While we cannot deny that some jobs will be drastically transformed or even lost, there’s a strong track record of net job creation.
We discussed how design copilots will be able to take natural language descriptions of a manufacturing process and generate control code. This means that control engineers may soon be two to five times more productive with these tools. That compresses development time and frees them up for higher value activities.
An example is the use of AI to simplify and scale proven techniques. Take predictive maintenance – this has been around for decades, but it hasn’t been broadly implemented in many industries due to lack of domain expertise and complexity to configure and maintain. With semi-supervised learning, maintenance teams can quickly implement anomaly detection and MTTF prediction for manufacturing assets, scaling rapidly across all assets.

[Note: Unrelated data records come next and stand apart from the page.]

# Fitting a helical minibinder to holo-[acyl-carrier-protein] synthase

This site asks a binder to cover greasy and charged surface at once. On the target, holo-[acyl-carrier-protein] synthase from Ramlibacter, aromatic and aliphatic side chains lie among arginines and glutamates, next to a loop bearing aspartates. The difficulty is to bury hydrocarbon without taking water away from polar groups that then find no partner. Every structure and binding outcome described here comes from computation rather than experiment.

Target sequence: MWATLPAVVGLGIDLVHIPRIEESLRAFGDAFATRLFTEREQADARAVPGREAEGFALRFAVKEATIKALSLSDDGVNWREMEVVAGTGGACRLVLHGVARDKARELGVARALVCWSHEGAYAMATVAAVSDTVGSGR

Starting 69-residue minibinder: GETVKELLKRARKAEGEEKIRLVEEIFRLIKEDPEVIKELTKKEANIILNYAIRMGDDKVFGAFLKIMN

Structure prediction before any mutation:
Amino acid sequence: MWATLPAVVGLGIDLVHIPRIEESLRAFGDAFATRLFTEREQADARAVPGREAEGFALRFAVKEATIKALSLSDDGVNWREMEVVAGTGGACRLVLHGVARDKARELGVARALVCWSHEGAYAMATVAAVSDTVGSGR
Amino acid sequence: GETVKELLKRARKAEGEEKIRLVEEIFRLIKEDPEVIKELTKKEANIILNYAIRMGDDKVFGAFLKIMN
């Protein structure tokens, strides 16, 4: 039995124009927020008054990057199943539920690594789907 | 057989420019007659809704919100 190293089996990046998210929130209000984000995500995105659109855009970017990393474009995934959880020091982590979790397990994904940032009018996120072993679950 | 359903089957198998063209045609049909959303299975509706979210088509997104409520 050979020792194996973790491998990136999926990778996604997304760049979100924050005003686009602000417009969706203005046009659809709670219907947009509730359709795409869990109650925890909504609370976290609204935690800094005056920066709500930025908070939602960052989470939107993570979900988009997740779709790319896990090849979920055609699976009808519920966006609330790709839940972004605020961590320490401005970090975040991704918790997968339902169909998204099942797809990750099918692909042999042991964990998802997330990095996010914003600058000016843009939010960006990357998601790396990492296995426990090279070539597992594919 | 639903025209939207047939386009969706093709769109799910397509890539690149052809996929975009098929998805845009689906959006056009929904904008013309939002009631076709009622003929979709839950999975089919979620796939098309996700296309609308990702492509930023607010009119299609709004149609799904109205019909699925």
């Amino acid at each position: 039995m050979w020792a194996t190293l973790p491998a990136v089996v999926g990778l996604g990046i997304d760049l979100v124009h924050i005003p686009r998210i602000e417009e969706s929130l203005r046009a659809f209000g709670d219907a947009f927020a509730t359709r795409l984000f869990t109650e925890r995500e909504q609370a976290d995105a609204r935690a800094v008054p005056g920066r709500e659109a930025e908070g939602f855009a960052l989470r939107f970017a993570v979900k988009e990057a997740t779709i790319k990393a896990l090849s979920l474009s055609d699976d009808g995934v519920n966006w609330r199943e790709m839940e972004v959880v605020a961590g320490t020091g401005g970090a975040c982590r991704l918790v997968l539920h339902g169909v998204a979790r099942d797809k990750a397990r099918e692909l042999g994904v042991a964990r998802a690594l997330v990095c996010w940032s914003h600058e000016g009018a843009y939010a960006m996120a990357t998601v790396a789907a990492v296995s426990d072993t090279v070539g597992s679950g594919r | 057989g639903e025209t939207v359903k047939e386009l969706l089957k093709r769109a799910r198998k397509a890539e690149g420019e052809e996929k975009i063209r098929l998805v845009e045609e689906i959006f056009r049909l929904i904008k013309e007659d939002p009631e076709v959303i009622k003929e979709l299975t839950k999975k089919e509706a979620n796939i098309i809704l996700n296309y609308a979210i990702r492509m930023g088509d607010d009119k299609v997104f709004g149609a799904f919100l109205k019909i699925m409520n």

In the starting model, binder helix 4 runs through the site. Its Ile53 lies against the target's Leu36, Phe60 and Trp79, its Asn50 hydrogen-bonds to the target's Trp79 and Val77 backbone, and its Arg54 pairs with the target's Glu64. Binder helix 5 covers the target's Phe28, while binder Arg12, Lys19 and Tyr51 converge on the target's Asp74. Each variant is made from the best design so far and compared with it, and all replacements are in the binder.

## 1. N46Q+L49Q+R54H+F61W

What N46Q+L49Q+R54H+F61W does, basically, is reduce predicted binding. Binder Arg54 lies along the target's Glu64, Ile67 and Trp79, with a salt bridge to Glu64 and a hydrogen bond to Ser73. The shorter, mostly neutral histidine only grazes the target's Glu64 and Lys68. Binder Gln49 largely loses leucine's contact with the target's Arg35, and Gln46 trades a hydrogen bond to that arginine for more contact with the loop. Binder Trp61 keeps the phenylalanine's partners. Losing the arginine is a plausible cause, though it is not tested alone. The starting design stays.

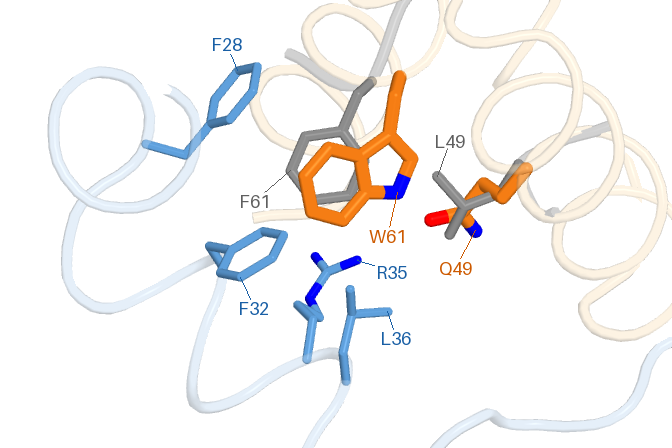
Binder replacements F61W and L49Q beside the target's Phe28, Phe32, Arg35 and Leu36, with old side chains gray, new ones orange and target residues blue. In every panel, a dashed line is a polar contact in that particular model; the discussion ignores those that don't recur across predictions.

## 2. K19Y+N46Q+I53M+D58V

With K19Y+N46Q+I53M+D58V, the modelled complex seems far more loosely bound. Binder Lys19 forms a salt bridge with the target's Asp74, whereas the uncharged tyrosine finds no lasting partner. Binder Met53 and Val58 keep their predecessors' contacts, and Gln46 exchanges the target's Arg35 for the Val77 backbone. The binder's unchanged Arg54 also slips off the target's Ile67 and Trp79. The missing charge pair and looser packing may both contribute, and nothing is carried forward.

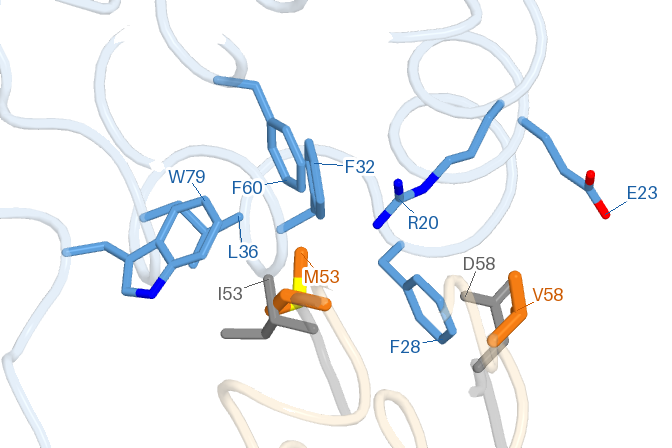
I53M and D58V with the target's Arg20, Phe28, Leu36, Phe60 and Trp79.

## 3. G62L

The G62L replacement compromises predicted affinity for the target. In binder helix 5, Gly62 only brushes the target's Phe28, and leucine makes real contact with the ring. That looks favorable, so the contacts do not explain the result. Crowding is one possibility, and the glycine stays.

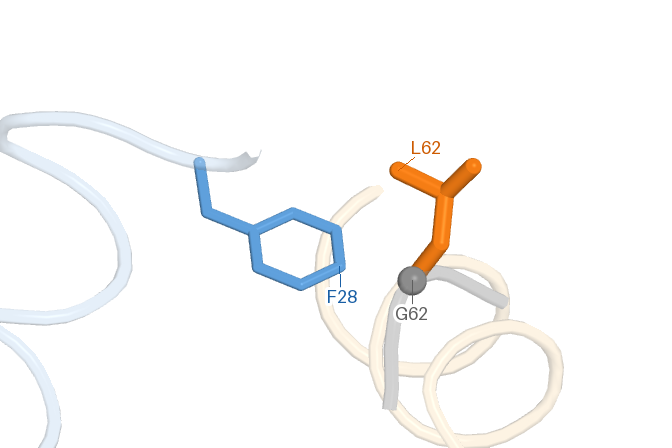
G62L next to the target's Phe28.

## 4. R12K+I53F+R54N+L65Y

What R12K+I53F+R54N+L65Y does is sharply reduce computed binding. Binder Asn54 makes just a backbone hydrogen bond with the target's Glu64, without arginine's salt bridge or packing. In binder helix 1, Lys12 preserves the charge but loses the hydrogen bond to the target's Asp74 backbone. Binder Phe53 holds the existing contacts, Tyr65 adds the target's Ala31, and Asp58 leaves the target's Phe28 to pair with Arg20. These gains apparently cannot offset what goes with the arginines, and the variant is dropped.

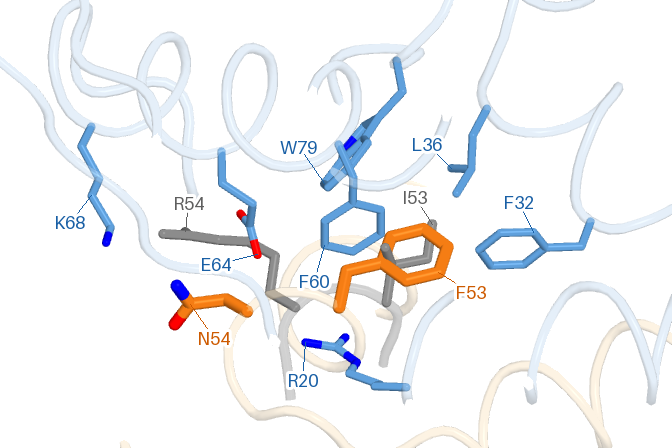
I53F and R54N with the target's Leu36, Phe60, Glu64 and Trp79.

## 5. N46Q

For instance, we worked with a major metals and mining brand to inject AI-based anomaly detection using FactoryTalk® Analytics™ GuardianAI™ to increase their profitability and prevent full-shift downtime.
In this sense, AI will democratize productivity practices that were too costly or resource-constrained to implement at scale.
Another example is the use of machine learning (ML) to improve the performance of controls for complex or highly variable processes that are difficult to model. Here, control engineers use supervised and reinforcement learning as tools to improve the output of their work. These ML-based models often outperform the traditional “set & forget” expert-based models, delivering increased Overall Equipment Effectiveness (OEE) and continuously adapting to the changing environment.